Leger Fernandez, whose district includes Navajo Nation and several Pueblo reservations, wants to pass universal healthcare and improve infrastructure in tribal and rural communities.

Courtesy of the Teresa Leger Fernandez campaign

For the last 30 years, Teresa Leger Fernandez has worked as a public interest attorney in her home state of New Mexico. Now she’s making her first run at public office, vying to represent the Third Congressional District, which encompasses the north half of New Mexico, including Santa Fe and rural areas. If Leger Fernandez is elected, she plans to bring to Washington, D.C., the knowledge she’s acquired working on behalf Native tribes and winning lawsuits over voting inequality. 

“To represent my district you need to know not only its beauty but also its poverty and its promise,” Leger Fernandez told The Appeal. “I’ve done this work for the last 30 years and know its promise and know that federal policy has a great impact. Everything we love is under attack, and I’m wanting to protect what we love.”

As COVID-19 continues to ravage the U.S., Leger Fernandez said she is committed to passing legislation that would help communities protect themselves against the disease and eventually rebuild. COVID-19 has disproportionately affected Natives: They, along with Alaskan Natives, have been diagnosed with the diseases at 3.5 times the rate of non-Hispanic white people, according to a report released in August. 

Leger Fernandez, whose district includes Navajo Nation and several Pueblo reservations, wants to pass universal healthcare so that people don’t have to have copayments and high deductibles for doctor visits. She also wants to decrease the prices of prescription drugs. 

”The community is suffering because we don’t have an adequate healthcare system,” she said. Improving healthcare is personal to Leger Fernandez—she is a breast cancer survivor and has lost family members to cancer.  “I’m the only one alive right now because I had insurance and had it diagnosed early,” she said. 

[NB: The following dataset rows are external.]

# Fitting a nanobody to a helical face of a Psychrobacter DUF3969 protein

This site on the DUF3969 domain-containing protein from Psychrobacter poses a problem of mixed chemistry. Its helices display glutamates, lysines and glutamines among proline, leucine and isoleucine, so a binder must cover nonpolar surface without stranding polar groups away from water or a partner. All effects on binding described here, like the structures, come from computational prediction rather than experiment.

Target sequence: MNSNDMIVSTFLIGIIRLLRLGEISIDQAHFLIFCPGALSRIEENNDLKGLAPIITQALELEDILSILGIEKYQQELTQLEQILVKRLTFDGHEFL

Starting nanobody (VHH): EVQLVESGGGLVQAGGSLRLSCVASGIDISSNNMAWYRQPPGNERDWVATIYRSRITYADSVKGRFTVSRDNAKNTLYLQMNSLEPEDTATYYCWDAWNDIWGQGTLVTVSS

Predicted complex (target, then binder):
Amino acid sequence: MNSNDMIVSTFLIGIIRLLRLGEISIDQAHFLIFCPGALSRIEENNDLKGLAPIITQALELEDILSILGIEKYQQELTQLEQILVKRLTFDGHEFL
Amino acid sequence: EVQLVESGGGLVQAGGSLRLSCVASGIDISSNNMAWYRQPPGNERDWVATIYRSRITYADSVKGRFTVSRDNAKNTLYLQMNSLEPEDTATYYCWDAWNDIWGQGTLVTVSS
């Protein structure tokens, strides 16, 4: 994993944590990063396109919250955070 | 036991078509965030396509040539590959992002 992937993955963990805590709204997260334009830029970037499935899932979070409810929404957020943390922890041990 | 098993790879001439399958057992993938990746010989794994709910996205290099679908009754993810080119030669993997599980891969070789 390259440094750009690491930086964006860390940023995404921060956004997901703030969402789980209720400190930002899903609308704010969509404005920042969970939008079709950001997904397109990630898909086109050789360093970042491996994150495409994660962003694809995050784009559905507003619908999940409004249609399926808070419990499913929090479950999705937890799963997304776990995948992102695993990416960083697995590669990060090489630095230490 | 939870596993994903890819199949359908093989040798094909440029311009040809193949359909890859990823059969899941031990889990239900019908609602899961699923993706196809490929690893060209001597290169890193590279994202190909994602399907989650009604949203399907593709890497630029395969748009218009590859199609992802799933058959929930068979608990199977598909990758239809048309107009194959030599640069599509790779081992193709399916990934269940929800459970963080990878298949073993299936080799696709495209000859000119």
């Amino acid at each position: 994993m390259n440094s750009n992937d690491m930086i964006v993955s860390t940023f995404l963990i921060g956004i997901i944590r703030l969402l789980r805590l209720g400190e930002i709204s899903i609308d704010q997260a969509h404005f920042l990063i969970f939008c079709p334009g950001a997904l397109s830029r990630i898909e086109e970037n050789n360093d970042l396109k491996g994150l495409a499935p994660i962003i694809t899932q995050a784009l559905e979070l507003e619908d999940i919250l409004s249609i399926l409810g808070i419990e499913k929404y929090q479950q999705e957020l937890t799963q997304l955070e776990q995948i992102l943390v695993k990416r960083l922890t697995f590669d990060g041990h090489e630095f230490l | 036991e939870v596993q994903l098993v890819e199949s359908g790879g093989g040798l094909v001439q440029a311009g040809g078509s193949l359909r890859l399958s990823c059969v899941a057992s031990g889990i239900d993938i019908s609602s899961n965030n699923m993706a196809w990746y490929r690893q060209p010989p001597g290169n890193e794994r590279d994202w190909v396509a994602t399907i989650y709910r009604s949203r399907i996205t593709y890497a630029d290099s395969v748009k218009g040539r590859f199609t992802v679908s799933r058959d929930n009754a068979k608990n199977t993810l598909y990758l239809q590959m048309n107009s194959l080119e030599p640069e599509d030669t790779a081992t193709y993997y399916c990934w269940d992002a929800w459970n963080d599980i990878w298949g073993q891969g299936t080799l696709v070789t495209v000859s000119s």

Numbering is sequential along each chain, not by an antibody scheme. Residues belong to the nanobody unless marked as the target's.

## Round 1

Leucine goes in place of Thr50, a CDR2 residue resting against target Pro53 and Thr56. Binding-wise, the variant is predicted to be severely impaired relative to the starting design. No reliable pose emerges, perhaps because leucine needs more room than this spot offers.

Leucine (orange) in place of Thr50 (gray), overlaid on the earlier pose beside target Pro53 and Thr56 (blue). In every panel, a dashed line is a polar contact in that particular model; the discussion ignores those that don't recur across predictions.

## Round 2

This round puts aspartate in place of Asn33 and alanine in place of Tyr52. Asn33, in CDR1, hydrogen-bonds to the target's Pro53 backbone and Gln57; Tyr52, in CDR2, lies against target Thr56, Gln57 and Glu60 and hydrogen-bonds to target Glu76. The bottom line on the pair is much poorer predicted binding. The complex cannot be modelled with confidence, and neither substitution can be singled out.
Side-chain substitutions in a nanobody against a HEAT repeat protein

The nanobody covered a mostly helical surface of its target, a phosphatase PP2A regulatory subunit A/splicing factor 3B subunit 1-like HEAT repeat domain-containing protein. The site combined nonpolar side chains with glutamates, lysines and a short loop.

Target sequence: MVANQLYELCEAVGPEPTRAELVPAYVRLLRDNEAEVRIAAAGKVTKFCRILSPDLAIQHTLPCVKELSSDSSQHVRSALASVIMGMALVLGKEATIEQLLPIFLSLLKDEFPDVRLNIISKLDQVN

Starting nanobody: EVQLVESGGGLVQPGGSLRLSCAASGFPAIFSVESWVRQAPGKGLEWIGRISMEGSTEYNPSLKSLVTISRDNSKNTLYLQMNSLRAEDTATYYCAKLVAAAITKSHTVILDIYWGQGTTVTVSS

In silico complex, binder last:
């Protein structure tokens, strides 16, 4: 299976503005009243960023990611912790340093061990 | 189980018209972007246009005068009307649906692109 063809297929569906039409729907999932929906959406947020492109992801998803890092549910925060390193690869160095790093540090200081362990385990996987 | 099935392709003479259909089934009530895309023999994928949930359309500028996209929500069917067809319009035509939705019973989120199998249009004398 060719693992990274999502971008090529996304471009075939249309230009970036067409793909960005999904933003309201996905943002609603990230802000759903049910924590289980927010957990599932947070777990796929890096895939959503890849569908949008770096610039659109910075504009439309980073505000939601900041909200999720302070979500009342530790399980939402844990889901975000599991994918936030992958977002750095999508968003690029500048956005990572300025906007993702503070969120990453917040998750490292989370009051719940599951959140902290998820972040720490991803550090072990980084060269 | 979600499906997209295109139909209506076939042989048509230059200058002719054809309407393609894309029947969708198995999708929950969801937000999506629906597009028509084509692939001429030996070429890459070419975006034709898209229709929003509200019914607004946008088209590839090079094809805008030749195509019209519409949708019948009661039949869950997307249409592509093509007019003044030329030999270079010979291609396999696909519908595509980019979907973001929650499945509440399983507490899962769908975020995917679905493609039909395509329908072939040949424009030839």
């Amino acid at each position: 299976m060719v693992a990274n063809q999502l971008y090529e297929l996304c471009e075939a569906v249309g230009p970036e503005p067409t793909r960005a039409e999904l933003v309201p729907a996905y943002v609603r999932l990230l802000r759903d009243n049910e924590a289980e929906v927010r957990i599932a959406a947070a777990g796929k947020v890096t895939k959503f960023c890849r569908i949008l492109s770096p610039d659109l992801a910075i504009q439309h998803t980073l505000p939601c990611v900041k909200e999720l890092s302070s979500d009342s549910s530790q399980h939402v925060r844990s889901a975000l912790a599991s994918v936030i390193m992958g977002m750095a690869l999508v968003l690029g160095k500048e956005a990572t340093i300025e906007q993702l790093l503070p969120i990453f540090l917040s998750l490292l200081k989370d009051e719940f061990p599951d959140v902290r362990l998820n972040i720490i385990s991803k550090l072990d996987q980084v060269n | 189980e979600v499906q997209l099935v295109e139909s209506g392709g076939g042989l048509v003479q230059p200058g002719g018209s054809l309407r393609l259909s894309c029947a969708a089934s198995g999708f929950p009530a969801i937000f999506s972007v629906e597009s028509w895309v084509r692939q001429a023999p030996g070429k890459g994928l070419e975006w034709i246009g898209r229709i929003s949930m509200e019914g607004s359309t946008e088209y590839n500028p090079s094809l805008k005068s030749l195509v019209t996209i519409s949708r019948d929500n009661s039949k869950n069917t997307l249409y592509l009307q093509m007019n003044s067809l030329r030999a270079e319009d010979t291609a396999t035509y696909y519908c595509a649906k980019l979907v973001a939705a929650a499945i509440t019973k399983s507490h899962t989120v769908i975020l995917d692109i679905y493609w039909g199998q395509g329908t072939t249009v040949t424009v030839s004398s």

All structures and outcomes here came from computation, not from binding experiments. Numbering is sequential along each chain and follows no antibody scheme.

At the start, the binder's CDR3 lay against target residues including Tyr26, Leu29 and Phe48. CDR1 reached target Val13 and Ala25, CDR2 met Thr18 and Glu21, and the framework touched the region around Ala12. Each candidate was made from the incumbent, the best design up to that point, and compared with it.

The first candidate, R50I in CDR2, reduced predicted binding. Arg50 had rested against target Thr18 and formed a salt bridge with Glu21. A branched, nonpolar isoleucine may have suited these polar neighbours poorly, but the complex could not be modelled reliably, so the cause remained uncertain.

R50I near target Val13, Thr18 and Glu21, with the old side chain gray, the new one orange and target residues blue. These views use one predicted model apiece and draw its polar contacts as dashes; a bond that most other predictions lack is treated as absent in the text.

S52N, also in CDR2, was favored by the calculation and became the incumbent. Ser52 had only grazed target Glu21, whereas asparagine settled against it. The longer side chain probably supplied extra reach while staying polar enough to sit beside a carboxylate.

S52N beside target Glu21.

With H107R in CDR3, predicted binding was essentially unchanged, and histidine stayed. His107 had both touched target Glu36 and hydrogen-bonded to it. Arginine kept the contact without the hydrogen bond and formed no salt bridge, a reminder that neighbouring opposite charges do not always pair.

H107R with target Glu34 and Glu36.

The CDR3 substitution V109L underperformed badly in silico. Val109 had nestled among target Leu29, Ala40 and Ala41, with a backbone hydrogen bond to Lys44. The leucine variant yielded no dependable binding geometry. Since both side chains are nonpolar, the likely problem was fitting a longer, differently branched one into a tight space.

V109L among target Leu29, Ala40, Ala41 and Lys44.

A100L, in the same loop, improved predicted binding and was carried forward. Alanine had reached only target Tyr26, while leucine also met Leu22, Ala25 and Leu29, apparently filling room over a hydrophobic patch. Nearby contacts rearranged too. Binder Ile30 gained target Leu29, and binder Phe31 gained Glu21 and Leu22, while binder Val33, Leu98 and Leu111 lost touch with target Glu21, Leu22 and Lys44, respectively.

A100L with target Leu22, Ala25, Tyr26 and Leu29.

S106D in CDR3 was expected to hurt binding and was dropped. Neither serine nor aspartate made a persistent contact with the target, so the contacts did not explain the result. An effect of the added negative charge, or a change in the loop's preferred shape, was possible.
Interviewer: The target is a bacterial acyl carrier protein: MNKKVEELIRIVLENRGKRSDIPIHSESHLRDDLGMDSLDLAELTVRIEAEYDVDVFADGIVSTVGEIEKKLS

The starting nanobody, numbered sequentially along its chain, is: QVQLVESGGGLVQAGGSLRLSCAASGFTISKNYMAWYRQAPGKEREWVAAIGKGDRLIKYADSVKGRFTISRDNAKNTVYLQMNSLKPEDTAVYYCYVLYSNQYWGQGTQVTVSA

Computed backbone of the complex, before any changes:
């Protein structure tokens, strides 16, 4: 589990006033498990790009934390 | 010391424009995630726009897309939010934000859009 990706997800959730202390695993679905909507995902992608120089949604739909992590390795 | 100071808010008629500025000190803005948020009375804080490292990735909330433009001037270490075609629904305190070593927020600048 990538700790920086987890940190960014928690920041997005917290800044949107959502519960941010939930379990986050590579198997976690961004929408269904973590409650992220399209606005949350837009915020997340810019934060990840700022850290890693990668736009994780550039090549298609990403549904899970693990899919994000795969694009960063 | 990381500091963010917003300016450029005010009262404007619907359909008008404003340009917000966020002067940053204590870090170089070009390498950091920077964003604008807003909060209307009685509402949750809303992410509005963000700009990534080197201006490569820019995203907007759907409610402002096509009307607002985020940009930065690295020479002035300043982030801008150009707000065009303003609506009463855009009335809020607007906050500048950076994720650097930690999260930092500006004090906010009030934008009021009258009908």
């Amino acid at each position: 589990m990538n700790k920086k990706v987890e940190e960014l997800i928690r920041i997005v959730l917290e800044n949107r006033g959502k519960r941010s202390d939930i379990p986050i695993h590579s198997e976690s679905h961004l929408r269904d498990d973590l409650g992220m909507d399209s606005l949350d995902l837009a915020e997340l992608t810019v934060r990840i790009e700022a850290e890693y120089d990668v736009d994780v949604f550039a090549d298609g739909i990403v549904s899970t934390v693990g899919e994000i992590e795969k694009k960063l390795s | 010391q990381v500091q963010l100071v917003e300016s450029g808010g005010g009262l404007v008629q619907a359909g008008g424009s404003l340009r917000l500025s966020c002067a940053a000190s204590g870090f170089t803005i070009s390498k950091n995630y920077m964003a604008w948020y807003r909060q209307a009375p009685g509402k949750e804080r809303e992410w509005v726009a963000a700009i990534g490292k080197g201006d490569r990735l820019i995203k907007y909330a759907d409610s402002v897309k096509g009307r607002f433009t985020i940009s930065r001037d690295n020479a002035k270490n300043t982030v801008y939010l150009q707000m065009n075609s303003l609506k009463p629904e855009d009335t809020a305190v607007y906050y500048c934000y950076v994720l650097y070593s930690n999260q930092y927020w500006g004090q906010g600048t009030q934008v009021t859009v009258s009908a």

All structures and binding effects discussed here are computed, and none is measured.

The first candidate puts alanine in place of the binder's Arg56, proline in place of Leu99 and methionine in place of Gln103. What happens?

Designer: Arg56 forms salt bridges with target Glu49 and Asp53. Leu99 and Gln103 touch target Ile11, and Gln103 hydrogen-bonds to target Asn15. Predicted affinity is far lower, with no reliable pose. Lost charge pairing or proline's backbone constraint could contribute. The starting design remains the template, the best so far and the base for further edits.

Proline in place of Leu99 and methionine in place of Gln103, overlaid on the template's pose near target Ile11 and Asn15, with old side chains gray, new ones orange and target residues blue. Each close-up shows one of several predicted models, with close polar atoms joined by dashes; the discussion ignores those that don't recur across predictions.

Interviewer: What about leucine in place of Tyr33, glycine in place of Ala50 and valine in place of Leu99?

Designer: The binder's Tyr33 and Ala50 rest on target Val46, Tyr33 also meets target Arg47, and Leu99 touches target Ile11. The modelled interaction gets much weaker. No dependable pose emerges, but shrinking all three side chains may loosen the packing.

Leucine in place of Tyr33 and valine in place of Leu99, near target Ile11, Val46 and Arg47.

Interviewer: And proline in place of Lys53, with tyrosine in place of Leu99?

Along with healthcare, she wants to improve infrastructure in tribal and rural communities so there’s access to health clinics, broadband internet, and childcare. The dearth of these services has long been a problem and was further highlighted by the pandemic, she said. “We don’t want to build it back to what we were before because that was unequal. We need to imagine where we want to be and start funding towards that.”

After a convincing victory against seven candidates in the primary, Leger Fernandez is expected to win the race for Ben Ray Luján’s open seat against Republican Alexis Johnson because the district is strongly Democratic. She’s won endorsements from a long list of politicians and organizations including Joe Biden, the Sierra Club, and Planned Parenthood Action Fund, which champions her platform for reproductive freedom. 

In Congress, Leger Fernandez said she wants to abolish the Hyde Amendment, which prohibits using federal funds to pay for abortions unless it is to save the life of a woman or the pregnancy is the result of incest or rape, and increase funding for reproductive healthcare organizations such as Planned Parenthood. “I want to make sure every woman has access …  regardless of how much money you have” she said. Her platform also includes support for a Green New Deal and extending the DREAM Act to immigrants’ families so they can stay together. 

If elected, Leger Fernandez would be part of New Mexico’s all-female House of Representatives delegation. She said her experience living and working in the community she hopes to represent would equip her with the tools to be effective in the Capitol. “When you build something you understand where the roadblocks are, where the difficulties are. We want a politics of opportunity, we want to protect what we love, and we want our beloved community to thrive.”